Task details:
Lines containing the word "QSLPKKTIEELKKLKDPDVIIIGPNGEVVLFYDEDKFDPKKIFKAIKRFLKKGGVNIAVRKKQ" are the ones to copy from the records below.
Segment Start: Provided data
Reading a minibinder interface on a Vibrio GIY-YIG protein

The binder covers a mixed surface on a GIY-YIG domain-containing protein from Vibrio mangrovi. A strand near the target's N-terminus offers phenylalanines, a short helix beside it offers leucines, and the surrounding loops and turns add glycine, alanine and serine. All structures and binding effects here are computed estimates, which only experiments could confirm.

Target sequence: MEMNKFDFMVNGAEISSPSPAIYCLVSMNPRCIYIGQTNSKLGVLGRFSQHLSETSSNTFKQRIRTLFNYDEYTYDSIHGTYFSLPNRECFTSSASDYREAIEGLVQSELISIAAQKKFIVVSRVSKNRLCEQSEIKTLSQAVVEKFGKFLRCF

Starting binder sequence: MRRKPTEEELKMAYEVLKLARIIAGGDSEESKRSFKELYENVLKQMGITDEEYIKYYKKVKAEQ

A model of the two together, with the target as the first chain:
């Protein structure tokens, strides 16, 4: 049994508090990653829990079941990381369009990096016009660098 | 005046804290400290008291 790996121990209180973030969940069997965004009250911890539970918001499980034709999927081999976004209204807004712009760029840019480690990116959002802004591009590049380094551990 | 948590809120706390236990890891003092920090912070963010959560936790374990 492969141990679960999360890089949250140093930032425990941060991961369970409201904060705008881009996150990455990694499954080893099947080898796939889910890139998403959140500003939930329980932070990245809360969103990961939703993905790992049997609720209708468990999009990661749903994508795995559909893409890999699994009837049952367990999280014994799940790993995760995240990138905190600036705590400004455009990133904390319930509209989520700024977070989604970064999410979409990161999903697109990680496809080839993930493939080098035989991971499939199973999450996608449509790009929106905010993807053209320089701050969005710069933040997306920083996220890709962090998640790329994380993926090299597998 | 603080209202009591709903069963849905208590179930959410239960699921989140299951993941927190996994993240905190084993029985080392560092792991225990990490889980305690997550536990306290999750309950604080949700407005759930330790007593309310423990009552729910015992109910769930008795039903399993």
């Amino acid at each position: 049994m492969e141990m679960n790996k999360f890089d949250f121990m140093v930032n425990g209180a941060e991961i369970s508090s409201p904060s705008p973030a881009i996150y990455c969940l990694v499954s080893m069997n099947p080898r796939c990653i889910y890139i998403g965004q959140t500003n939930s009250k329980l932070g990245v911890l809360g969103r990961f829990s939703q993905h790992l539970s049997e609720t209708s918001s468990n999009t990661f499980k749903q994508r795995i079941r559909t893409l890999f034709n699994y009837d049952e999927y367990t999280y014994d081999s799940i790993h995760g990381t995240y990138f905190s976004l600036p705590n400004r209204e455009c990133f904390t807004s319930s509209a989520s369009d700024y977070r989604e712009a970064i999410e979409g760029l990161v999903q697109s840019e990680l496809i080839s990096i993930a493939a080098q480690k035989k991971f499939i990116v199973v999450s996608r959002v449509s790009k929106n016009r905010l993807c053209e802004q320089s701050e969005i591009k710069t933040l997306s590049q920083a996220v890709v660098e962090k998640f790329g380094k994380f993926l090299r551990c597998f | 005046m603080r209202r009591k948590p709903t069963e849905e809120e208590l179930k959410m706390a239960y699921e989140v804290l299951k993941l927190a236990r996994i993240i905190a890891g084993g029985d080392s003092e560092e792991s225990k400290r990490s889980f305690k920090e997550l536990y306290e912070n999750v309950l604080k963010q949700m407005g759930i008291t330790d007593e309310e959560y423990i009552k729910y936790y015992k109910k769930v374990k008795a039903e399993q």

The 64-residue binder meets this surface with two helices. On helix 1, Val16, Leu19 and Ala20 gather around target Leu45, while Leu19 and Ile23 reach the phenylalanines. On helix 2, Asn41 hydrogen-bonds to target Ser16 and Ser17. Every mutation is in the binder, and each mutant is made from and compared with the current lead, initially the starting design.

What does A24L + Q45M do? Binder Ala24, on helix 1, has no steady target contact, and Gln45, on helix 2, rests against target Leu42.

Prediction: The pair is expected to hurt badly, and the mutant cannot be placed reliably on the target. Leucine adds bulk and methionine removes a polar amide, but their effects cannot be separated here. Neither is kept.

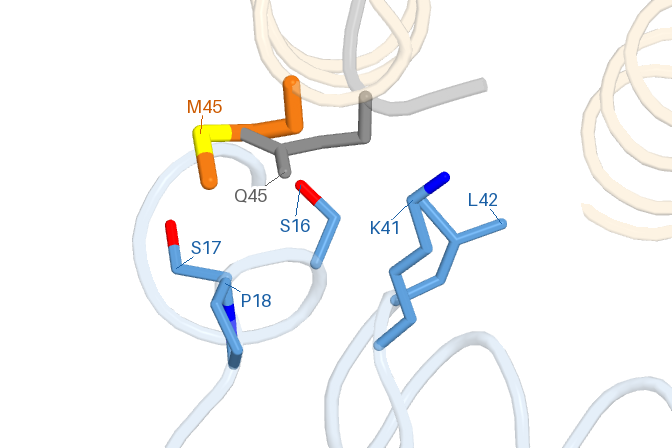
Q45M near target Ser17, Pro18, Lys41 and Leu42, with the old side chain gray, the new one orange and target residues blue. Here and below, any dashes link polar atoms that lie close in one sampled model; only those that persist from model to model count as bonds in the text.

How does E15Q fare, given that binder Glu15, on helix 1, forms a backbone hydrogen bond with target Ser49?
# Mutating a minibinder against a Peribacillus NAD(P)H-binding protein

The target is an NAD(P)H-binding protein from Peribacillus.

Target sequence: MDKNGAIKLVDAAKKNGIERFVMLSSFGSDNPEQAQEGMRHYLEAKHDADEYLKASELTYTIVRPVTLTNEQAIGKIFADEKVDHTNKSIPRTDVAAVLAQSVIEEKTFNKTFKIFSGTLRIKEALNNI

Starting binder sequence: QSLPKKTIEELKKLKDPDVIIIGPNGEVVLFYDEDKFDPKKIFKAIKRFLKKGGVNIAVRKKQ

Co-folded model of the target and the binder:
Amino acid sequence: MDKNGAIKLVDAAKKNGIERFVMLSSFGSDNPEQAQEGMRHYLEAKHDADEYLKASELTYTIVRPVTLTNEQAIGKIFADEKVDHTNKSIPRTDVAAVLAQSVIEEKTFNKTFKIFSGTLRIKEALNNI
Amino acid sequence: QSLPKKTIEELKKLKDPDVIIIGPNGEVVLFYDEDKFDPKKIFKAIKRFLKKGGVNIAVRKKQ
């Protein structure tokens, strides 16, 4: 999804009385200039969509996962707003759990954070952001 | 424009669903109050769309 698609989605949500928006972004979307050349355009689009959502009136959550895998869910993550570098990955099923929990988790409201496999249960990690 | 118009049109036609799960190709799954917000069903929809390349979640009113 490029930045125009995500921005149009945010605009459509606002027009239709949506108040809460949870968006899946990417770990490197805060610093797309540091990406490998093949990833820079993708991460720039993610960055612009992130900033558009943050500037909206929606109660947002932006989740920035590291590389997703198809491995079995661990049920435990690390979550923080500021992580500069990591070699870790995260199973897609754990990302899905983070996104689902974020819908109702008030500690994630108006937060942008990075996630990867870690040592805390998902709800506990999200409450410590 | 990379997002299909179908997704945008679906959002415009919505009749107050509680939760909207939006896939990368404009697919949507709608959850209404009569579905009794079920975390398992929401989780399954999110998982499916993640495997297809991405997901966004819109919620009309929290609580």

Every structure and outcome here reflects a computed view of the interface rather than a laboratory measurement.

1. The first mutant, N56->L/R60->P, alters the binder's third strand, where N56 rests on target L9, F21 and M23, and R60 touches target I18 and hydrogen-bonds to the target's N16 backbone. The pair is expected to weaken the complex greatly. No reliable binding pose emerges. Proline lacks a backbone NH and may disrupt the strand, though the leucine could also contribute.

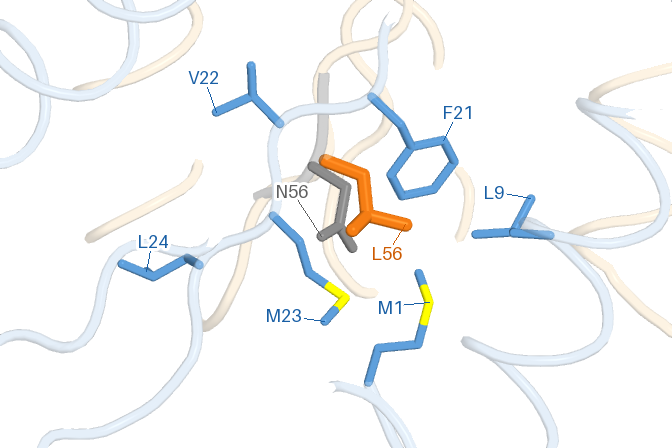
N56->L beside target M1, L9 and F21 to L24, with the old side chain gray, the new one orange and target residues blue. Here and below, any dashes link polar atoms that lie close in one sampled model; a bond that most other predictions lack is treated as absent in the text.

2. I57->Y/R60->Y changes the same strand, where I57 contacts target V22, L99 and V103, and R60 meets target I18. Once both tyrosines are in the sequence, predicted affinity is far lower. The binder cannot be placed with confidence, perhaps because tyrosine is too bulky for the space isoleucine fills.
Segment End: Provided data
Output of the exercise:
Starting binder sequence: QSLPKKTIEELKKLKDPDVIIIGPNGEVVLFYDEDKFDPKKIFKAIKRFLKKGGVNIAVRKKQ
Amino acid sequence: QSLPKKTIEELKKLKDPDVIIIGPNGEVVLFYDEDKFDPKKIFKAIKRFLKKGGVNIAVRKKQ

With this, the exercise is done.